Dr. George Drake
Dr. George Drake

Founded as a Normal School in 1855, Millersville University has always been recognized for producing high-quality educators. Over the years the University has diversified its program offerings, but education remains a premiere program and students from the local area and beyond continue to select Millersville for their higher education needs.

Dr. George Drake, dean of Education and Human Services, weighs in on the status of the University’s education program, the changing dynamics of students and offers advice to those who dream of becoming teachers.

 

Do you think Millersville’s reputation as a teacher’s college still stands?

I do think it still stands. Millersville was the first Normal School in the commonwealth. It’s part of our DNA, and that’s a large part of why our reputation is still strong. We have many graduates serving as classroom teachers and as school leaders. If you talk to area superintendents, they will say they are very happy to hire MU grads. They agree they’ve been well prepared.

How has enrollment in Millersville’s education programs changed in recent years?

There has been a decrease in enrollment, not just at this University, but across the commonwealth.
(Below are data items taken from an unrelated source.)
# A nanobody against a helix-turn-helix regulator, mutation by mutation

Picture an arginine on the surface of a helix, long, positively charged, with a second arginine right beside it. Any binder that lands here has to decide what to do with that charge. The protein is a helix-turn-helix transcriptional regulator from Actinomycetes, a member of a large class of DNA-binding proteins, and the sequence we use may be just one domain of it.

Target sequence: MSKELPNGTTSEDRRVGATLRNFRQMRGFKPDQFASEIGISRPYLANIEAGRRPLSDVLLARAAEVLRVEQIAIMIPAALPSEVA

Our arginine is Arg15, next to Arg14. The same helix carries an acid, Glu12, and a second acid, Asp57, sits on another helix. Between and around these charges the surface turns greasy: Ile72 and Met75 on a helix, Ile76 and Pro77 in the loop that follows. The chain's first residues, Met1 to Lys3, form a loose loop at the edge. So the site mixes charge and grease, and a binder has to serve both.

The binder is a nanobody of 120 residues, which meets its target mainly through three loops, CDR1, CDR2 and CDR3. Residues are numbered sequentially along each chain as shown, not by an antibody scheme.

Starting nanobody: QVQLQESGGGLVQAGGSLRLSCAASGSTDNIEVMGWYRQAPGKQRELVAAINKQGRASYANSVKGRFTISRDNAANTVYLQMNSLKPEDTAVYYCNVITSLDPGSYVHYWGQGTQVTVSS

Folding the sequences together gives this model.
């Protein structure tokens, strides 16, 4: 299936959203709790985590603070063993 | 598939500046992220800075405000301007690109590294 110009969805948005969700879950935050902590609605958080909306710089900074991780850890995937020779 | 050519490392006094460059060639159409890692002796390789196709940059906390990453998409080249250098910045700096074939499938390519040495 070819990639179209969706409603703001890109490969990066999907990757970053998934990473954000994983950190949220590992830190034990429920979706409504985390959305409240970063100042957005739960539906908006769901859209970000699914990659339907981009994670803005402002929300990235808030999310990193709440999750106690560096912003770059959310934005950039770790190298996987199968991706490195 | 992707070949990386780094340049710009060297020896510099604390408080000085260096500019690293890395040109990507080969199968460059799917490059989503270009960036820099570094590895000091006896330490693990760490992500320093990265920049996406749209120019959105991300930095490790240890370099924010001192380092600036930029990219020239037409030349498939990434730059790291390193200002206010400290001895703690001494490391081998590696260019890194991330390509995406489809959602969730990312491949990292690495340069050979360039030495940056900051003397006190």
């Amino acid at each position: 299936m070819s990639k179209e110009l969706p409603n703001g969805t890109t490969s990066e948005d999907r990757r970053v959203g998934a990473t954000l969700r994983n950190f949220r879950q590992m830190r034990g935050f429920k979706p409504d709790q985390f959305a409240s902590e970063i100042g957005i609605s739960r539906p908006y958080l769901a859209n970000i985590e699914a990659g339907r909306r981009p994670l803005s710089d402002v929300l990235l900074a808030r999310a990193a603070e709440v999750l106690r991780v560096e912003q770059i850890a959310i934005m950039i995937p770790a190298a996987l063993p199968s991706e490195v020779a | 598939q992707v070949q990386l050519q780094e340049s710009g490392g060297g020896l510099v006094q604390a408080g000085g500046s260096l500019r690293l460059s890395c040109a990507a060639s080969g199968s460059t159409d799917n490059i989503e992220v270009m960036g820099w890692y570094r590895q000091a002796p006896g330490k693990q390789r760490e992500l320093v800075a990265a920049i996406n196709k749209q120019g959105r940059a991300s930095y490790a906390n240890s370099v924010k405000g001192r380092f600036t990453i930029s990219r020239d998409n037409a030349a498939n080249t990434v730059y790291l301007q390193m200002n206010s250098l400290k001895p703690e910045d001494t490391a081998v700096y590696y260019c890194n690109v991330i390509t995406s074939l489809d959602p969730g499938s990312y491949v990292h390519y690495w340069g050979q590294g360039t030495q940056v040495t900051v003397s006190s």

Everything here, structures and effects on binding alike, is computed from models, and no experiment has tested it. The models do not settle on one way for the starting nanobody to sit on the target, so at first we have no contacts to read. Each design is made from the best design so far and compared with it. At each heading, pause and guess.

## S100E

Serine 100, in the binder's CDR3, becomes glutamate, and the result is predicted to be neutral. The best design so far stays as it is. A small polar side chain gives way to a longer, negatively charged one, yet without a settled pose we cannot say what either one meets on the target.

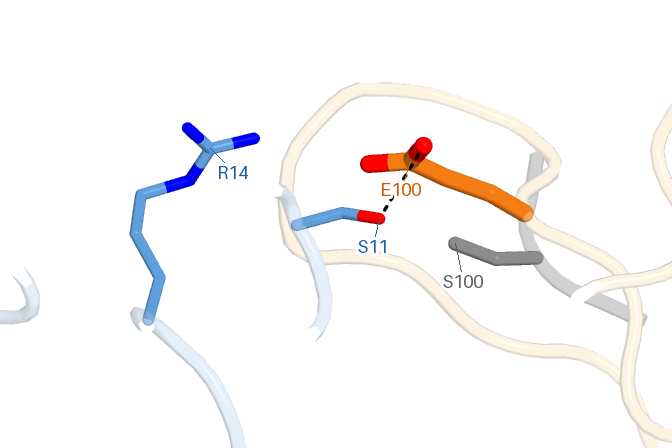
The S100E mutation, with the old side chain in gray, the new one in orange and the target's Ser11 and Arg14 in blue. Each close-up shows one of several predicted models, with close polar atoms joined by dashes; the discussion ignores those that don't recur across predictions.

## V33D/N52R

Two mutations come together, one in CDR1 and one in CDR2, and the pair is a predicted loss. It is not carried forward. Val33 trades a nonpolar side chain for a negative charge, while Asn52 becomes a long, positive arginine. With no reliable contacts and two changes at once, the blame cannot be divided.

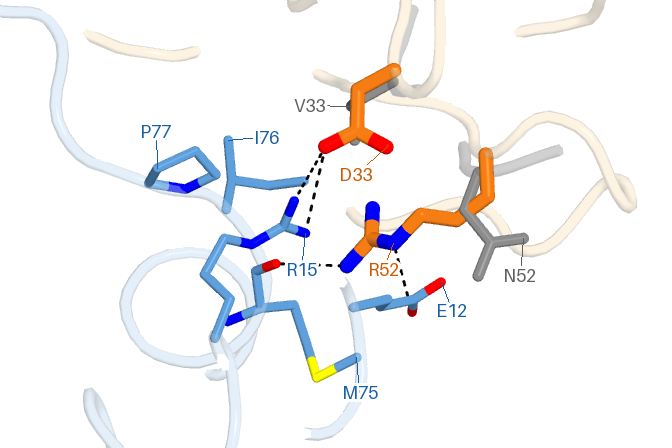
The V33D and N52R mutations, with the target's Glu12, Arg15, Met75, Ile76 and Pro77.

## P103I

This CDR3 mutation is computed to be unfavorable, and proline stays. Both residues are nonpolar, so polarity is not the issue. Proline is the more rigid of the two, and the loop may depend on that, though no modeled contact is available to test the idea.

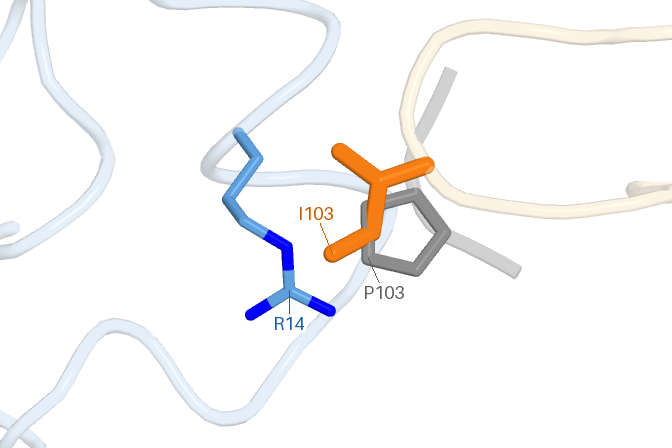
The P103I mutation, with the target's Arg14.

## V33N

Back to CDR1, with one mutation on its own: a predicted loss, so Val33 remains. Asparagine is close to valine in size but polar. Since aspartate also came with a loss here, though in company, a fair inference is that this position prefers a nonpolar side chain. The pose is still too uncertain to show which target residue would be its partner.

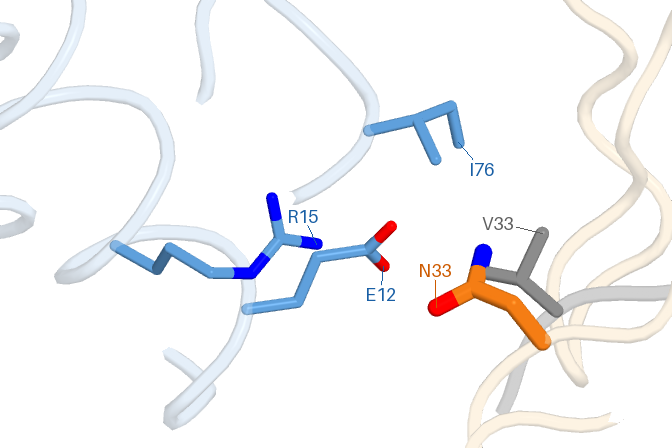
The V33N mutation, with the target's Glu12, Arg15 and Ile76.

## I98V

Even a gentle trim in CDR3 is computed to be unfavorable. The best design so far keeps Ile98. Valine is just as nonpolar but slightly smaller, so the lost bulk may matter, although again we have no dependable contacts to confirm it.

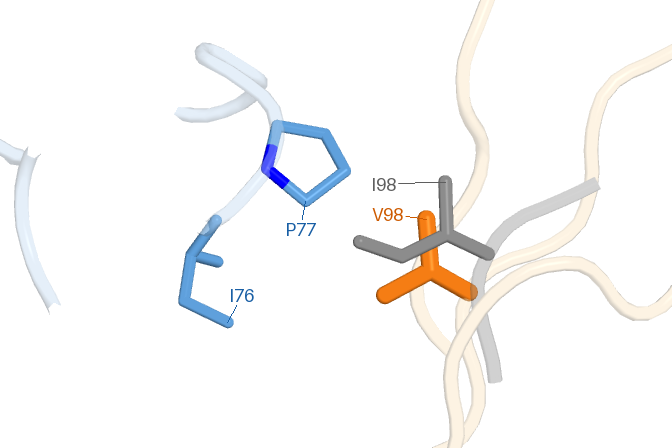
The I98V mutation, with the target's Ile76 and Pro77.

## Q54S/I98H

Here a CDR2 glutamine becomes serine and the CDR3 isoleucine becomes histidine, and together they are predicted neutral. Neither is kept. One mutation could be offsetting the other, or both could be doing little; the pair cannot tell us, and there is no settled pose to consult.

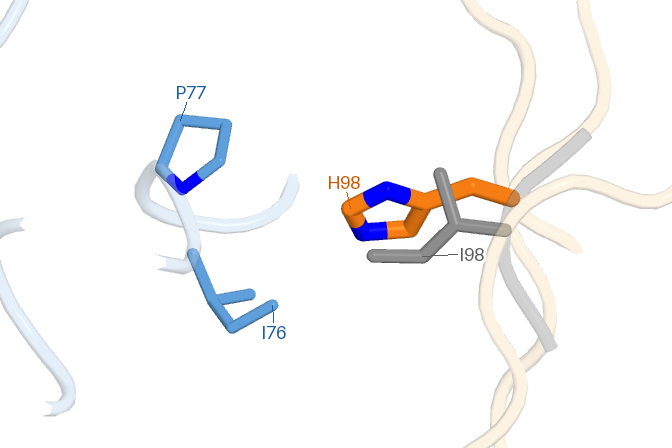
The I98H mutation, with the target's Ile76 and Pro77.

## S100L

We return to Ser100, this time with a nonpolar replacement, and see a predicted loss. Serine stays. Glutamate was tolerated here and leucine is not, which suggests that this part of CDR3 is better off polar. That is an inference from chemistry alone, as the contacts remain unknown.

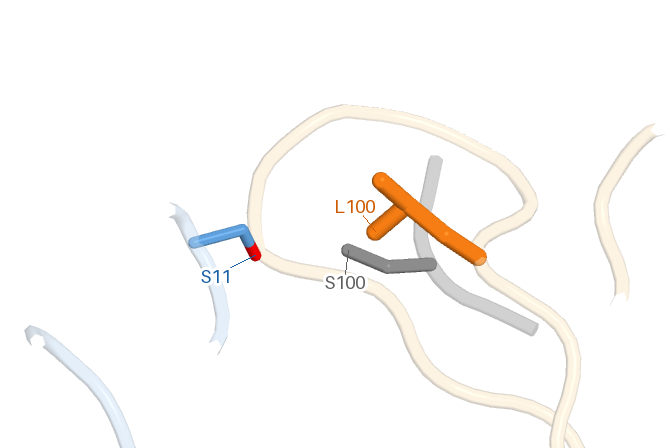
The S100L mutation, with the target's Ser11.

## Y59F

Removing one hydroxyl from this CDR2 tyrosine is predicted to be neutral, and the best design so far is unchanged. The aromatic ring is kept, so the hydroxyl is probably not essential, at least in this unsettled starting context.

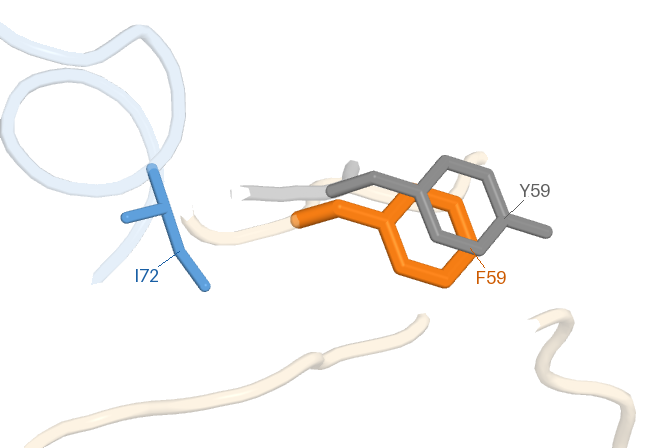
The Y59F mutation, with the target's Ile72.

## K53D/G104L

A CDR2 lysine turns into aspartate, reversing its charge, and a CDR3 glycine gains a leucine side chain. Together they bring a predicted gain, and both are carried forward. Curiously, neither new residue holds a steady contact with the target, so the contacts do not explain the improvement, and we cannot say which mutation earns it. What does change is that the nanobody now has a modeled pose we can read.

Enrollments are down and certifications are down. Birth rate is also down. That is part of it. Another part is that teaching is not viewed as positively as it once was. A lot of kids today seem to be turned off by the idea of being teachers. Had they been born 20 or 25 years ago, they might be [more willing]. There’s a perception that teachers are poorly paid; if you compare, say, the salary of a chemist versus that of a chemistry teacher. Teaching as a profession has taken a bit of a bad rap in the media, and I think students in high school sense that their teachers are frustrated with things like high stakes testing, paperwork, behavior problems and budget cuts.

Have there been any changes to Millersville’s education program recently?

We are working on a new program…a middle level and special education dual major. That should be on the books next year. This institution has not been preparing candidates with this credential. We are doing it because we hear from principals and superintendents that they need teachers. Parents are disappointed [their children] can’t come here for that program. Students with disabilities in middle school need good teachers too.

Are there any policy changes that affect our education students?

I think the state has started to realize there is a shortage of teachers. Districts are having a harder time finding substitute teachers. Substitute services just don’t have enough teachers to send to districts. To me, the fact that substitute services are having a tough time is an early indicator of a shortage.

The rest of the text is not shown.